The PA Supreme Court Friday issued an opinion that upholds a property owner’s challenge to a decision by the Fairfield Township Board Of Supervisors in Lycoming County to allow natural gas drilling even when the local zoning ordinance was found to not specifically authorize it.
The 4-3 decision involved a 2014 case-- Gorsline v. Board of Supervisors of Fairfield Township-- where residents challenged the drilling of unconventional natural gas wells in a residential district.
The Court’s opinion said in part, “Because the Ordinance does not expressly authorize a gas wells use in any of the Township’s three zoning districts, such a use cannot enjoy any presumption of being “similar to” uses that are permitted in those districts, and section 12.18 clearly places the burden of proof with respect to similarity of use on the applicant.
“The statutory language of section 12.18 neither states nor suggests that the issuance of prior site-specific conditional use permits under that section of the Ordinance relieves an applicant of its obligation to satisfy its burden of proof with respect to section 12.18 in its entirety.
“In so ruling, this decision should not be misconstrued as an indication that oil and gas development is never permitted in residential/agricultural districts, or that it is fundamentally incompatible with residential or agricultural uses.
“As the Dissent fairly acknowledges, in Robinson I a plurality of this Court recognized that the protection of environmental values is a “quintessential local issue that must be tailored to local conditions.”

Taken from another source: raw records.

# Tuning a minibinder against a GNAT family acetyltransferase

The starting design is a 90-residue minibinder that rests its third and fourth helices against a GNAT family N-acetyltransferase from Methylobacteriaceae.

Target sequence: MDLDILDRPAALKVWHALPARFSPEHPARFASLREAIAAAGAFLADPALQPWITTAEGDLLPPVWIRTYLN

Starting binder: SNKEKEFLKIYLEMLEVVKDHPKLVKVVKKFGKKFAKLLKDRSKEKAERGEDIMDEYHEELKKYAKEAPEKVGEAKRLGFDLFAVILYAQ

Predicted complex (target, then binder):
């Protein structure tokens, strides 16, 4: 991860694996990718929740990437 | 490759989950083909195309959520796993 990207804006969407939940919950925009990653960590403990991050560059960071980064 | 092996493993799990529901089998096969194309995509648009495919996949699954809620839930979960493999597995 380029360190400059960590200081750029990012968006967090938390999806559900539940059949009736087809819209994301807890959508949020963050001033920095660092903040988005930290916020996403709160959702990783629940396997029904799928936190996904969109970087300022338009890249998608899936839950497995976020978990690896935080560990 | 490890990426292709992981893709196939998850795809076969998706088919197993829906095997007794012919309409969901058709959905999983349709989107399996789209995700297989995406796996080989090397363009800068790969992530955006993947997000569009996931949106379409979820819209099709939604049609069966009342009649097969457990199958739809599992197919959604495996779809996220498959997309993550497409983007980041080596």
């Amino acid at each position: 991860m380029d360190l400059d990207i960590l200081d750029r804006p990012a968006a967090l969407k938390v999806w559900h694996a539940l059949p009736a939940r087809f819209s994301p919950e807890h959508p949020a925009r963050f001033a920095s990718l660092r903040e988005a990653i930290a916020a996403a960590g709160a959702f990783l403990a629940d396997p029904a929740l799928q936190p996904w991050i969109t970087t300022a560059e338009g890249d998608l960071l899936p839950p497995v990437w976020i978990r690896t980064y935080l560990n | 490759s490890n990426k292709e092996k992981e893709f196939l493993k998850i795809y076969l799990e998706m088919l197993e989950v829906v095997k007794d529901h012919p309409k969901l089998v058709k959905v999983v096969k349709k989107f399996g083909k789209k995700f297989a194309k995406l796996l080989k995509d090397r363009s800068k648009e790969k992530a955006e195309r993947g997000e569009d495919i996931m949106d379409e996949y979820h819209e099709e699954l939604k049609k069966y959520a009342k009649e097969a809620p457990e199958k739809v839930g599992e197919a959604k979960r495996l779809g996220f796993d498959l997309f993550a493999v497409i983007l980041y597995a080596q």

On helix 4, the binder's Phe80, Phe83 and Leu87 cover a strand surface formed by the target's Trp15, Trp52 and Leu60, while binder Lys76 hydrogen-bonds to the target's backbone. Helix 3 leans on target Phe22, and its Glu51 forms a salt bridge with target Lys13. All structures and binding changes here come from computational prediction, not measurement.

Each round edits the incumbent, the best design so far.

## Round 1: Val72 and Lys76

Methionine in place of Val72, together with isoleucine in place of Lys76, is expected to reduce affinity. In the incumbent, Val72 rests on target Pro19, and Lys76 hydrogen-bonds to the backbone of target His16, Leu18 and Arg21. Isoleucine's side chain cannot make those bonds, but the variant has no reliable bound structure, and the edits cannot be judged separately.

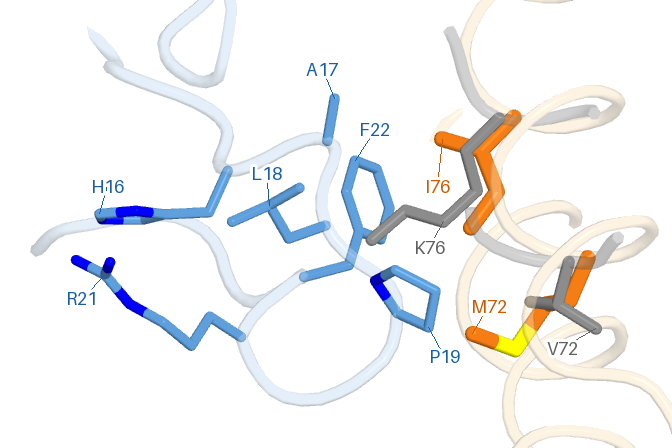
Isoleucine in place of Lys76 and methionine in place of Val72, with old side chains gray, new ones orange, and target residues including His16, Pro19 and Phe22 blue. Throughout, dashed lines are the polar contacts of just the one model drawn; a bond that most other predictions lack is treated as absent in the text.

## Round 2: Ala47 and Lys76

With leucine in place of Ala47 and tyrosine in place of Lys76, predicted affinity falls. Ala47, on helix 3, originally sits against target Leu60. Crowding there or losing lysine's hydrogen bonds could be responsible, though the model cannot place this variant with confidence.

“To this end, the Municipalities Planning Code permits the governing body of a municipality to amend its zoning ordinances to permit oil and gas development in any or all of its zoning districts.
“The governing body must, however, actually amend its zoning ordinances to permit drilling in designated areas, setting forth whatever limitations and conditions it decides are appropriate for the protection of its citizenry.
“What a governing body may not do, however, and what the Fairfield Township Board of Supervisors did in this case, is to permit oil and gas development in residential/ agricultural districts without first enacting the necessary amendments, based upon a clearly inadequate evidentiary record and no meaningful interpretative analysis of the language of its existing zoning laws.”